**Brief:**
Transcribe exactly the lines that begin the material and continue through the line containing "The target is". Leave out whatever follows.

**Given records:**
****************

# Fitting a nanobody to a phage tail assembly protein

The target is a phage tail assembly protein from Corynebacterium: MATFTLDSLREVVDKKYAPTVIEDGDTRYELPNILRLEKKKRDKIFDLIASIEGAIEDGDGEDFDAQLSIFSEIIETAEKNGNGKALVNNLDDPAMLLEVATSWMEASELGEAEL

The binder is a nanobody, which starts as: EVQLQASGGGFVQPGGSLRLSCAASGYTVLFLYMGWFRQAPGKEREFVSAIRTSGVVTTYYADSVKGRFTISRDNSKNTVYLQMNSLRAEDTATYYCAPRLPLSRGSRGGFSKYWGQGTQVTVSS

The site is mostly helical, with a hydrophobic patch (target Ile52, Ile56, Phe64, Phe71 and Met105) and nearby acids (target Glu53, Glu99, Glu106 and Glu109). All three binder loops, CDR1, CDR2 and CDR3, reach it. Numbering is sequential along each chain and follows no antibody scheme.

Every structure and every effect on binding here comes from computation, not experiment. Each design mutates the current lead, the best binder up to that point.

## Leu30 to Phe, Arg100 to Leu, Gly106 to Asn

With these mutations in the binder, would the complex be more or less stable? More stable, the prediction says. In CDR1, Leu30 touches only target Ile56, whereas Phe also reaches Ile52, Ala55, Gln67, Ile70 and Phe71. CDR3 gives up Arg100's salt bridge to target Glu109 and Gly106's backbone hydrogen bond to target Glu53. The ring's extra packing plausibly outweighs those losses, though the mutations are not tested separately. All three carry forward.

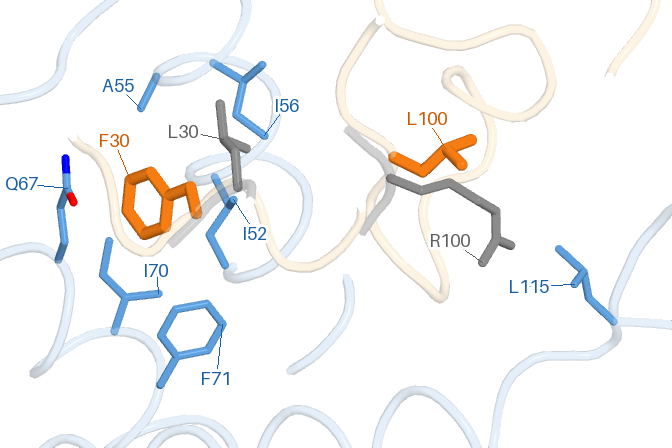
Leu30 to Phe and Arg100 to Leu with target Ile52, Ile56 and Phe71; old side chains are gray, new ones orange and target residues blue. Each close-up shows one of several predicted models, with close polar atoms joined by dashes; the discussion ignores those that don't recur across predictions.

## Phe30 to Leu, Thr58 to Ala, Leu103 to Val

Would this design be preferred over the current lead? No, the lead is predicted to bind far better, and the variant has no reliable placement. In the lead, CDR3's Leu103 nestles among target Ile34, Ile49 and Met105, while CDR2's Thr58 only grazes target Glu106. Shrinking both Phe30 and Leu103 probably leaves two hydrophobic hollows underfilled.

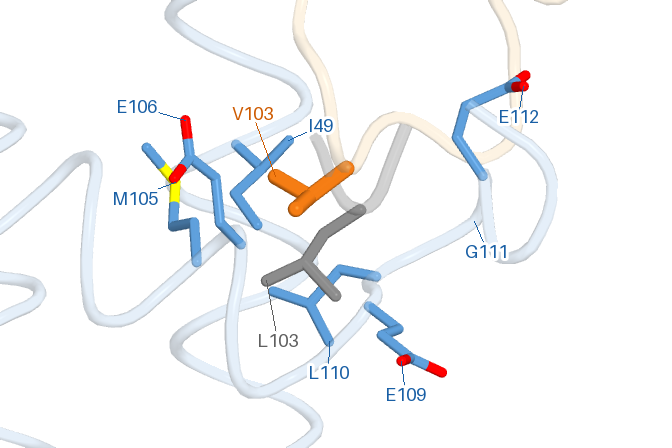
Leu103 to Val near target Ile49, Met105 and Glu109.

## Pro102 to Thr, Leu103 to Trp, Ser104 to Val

****************

**Solution for this problem:**
# Fitting a nanobody to a phage tail assembly protein

The target is a phage tail assembly protein from Corynebacterium: MATFTLDSLREVVDKKYAPTVIEDGDTRYELPNILRLEKKKRDKIFDLIASIEGAIEDGDGEDFDAQLSIFSEIIETAEKNGNGKALVNNLDDPAMLLEVATSWMEASELGEAEL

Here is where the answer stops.